Recorded data:
════════

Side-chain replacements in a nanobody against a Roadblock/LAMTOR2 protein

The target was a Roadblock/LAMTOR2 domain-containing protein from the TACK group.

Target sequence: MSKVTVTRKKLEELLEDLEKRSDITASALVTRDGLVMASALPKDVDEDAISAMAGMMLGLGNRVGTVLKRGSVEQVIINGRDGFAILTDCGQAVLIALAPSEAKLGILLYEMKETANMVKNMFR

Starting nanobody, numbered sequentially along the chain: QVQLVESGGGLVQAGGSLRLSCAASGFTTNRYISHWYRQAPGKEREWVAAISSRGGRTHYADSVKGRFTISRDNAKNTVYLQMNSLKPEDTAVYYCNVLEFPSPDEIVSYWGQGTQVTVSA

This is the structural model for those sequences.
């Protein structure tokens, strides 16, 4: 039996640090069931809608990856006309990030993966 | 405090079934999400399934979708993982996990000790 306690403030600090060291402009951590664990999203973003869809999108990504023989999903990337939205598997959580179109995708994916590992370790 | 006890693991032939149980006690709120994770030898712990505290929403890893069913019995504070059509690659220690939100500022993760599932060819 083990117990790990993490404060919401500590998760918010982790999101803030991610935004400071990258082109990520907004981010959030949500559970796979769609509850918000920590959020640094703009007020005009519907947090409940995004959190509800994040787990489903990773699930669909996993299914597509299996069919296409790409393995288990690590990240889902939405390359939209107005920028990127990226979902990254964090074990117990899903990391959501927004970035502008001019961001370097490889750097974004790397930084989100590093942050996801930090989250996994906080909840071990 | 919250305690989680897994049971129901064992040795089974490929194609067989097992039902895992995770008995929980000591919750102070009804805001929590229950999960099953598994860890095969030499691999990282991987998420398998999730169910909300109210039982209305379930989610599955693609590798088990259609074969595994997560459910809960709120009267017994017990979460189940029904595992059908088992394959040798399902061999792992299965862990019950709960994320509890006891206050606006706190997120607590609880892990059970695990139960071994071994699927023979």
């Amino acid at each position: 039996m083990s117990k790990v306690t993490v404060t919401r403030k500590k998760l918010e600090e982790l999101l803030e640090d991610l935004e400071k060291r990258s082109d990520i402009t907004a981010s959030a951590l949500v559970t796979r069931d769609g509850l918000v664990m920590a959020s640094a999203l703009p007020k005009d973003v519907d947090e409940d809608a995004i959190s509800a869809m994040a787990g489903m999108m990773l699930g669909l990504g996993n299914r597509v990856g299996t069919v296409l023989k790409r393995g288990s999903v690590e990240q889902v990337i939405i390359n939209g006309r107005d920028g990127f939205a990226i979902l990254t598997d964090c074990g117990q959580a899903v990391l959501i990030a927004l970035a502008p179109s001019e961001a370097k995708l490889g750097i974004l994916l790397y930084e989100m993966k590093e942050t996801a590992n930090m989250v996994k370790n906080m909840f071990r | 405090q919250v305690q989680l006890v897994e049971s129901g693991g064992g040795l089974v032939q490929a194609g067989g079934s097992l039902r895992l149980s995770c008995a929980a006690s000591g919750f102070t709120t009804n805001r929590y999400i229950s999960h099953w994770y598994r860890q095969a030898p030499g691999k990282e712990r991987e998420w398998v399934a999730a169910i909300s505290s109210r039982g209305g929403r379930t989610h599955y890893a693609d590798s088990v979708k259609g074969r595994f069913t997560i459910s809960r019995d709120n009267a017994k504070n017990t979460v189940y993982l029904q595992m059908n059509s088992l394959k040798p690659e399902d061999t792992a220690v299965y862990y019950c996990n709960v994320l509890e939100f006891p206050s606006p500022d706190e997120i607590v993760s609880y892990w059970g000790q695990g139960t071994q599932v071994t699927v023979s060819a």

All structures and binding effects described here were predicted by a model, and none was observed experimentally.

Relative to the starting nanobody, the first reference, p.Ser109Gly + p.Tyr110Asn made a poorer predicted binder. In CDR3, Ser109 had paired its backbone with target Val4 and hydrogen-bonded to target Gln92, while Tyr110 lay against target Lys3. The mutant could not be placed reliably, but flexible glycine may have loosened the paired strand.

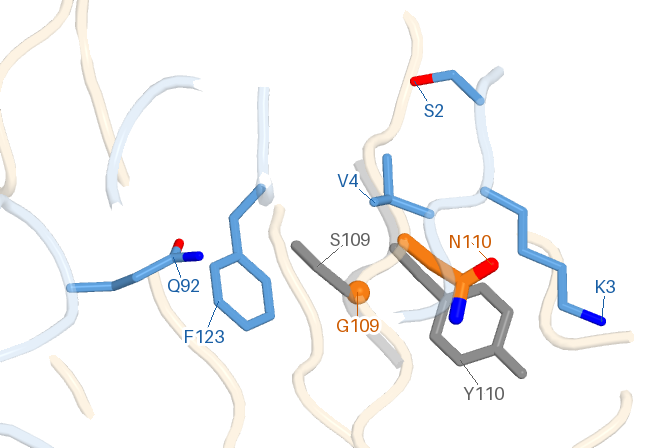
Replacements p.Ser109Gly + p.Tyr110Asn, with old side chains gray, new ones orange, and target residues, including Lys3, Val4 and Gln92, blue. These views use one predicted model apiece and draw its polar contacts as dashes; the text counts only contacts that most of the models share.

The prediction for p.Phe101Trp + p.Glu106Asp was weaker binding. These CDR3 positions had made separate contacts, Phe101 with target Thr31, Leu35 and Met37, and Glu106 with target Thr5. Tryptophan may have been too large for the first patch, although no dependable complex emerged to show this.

════════

Whenever a line in the entries holds the word "have", copy that line.

Relative to the starting nanobody, the first reference, p.Ser109Gly + p.Tyr110Asn made a poorer predicted binder. In CDR3, Ser109 had paired its backbone with target Val4 and hydrogen-bonded to target Gln92, while Tyr110 lay against target Lys3. The mutant could not be placed reliably, but flexible glycine may have loosened the paired strand.
The prediction for p.Phe101Trp + p.Glu106Asp was weaker binding. These CDR3 positions had made separate contacts, Phe101 with target Thr31, Leu35 and Met37, and Glu106 with target Thr5. Tryptophan may have been too large for the first patch, although no dependable complex emerged to show this.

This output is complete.